Healthcare practitioners have longed encouraged new mothers to breastfeed their infants because breast milk has been shown to decrease infants’ risk of ear infections, asthma, and lower type 2 diabetes, among other conditions. Now, the results of a new study are providing more support for this practice, showing that the sugars in human breast milk can help protect babies from bacterial infections.

The proteins in human breast milk—which is a combination of proteins, fats, and sugars—have long been studied for their antibacterial properties; however, Steven Townsend, PhD, assistant professor, Chemistry, Vanderbilt University, and his team of chemists and doctors, decided to study the sugars. Dr. Townsend explained why, in a press release, “For most of the last century, biochemists have argued that proteins are most important and sugars are an afterthought. Most people have bought into that argument, even though there's no data to support it. Far less is known about the function of sugars and, as a trained glycoprotein chemist, I wanted to explore their role.”

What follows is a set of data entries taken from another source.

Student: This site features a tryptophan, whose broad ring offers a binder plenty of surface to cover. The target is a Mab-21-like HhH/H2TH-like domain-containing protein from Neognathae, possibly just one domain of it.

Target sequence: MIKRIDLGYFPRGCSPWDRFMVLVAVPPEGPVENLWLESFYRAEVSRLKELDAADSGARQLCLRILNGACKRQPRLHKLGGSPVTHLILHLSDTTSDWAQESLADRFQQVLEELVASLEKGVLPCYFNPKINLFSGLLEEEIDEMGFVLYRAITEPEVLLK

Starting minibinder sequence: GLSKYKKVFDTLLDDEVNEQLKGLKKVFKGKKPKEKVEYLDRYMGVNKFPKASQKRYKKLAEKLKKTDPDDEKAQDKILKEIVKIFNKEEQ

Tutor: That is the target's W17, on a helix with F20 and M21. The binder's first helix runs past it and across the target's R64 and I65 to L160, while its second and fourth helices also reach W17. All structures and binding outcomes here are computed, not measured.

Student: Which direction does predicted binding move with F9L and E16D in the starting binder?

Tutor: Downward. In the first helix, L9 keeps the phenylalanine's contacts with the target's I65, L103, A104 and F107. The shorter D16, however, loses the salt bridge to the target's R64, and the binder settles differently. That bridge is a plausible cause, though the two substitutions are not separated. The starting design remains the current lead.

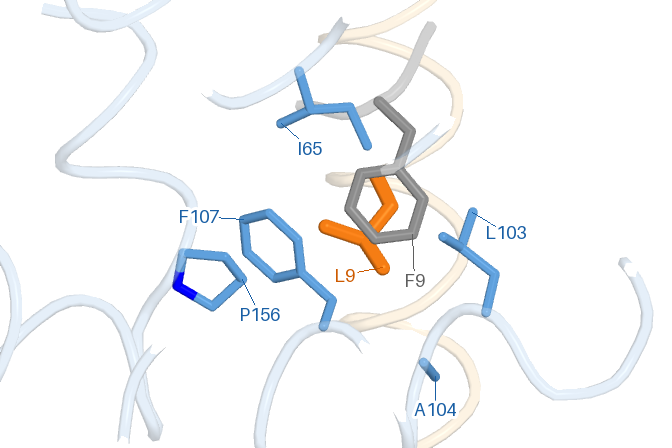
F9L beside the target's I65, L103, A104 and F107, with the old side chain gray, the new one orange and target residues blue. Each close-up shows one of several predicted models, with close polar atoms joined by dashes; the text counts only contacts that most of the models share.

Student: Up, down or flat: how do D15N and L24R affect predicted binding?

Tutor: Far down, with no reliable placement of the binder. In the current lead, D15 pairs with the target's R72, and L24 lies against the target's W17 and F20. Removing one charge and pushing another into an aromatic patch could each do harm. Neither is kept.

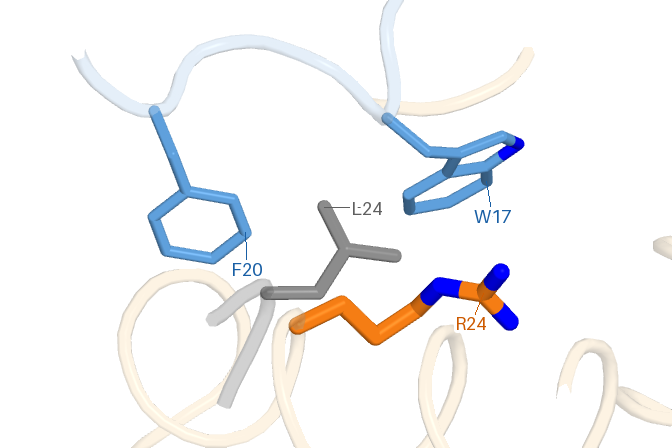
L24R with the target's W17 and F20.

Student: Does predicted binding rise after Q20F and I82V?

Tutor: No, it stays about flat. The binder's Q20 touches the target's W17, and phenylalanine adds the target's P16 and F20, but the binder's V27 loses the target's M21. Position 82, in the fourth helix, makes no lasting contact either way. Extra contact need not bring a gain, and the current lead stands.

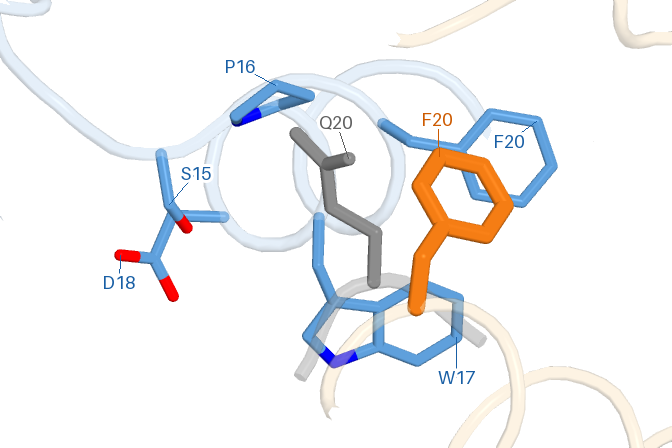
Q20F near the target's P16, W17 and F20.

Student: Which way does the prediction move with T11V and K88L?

For the pilot study, the researchers collected 5 samples of oligosaccharides, human milk carbohydrates, from several different donors. They profiled the samples using “a mass spectrometry technique that can identify thousands of large biomolecules simultaneously,” according to the press release. Afterwards, they added the samples to cultures of Group B strep bacteria—the leading cause of infections in newborns worldwide—and viewed the results under a microscope. Using this technique, the researchers found that the oligosaccharides are able to kill the bacteria as well as break down their biofilms. More specifically, they found that, “one sample nearly killed an entire strep colony,” one sample was moderately effective against the bacteria, and, “the remaining three samples exhibited a lower level of activity.” In addition, preliminary results from a follow-up study of 24 other samples has shown that, “two broke down the bacterial biofilms and killed the bacteria, for broke down the biofilms but did not kill the bacteria, and two killed the bacteria without breaking down the biofilms.”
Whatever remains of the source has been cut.